*** STORED DATA Section Begins ***
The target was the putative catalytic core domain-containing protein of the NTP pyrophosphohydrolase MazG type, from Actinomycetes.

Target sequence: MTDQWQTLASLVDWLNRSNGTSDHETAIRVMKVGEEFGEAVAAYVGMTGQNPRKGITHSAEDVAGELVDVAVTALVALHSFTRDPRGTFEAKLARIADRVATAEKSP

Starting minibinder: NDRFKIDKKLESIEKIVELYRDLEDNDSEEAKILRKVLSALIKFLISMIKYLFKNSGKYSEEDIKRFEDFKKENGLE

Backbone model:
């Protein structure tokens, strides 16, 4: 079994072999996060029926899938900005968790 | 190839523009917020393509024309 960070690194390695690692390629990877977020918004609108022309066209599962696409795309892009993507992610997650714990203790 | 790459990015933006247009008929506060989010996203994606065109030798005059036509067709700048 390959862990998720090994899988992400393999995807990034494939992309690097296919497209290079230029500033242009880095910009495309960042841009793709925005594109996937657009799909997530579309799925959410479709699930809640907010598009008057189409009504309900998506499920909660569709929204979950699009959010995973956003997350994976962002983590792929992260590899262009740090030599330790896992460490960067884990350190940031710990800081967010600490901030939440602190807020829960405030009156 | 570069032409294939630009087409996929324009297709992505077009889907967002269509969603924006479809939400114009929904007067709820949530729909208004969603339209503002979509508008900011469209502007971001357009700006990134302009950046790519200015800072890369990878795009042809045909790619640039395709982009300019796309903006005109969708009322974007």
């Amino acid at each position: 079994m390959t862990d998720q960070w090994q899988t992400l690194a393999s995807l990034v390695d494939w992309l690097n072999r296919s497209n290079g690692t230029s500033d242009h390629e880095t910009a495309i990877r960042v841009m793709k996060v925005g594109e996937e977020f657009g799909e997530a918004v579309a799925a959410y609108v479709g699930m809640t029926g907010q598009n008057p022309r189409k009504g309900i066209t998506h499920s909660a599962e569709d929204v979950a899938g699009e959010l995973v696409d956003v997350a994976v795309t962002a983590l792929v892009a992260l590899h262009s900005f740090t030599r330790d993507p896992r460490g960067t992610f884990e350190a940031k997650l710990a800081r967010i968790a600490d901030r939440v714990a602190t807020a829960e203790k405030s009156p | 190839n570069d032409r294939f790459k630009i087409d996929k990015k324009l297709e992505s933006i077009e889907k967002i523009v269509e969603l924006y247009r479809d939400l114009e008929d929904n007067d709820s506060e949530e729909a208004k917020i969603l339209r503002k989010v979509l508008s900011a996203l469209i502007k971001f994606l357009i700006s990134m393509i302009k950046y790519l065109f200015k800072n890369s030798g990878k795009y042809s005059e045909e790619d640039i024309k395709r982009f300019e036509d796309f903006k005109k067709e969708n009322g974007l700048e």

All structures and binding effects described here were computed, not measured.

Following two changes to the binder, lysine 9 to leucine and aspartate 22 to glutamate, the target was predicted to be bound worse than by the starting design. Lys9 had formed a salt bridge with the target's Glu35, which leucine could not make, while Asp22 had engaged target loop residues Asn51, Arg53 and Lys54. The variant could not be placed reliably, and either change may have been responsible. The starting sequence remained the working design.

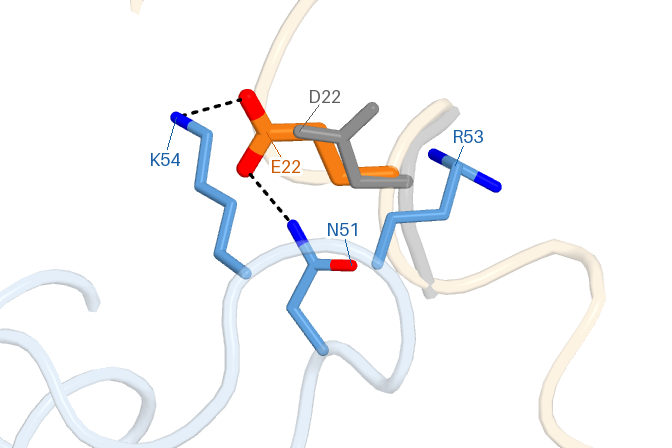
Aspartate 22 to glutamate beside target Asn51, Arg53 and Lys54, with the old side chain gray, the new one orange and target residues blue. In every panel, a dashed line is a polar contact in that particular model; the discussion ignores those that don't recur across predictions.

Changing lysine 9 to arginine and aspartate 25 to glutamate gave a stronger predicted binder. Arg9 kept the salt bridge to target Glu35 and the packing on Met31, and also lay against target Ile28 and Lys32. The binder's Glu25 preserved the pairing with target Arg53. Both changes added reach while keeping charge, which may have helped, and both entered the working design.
*** STORED DATA Section Ends ***
WHAT YOU HAVE TO DO ::
Copy each line in the entries above where the word "residues" shows up.

RESPONSE ::
Following two changes to the binder, lysine 9 to leucine and aspartate 22 to glutamate, the target was predicted to be bound worse than by the starting design. Lys9 had formed a salt bridge with the target's Glu35, which leucine could not make, while Asp22 had engaged target loop residues Asn51, Arg53 and Lys54. The variant could not be placed reliably, and either change may have been responsible. The starting sequence remained the working design.
Aspartate 22 to glutamate beside target Asn51, Arg53 and Lys54, with the old side chain gray, the new one orange and target residues blue. In every panel, a dashed line is a polar contact in that particular model; the discussion ignores those that don't recur across predictions.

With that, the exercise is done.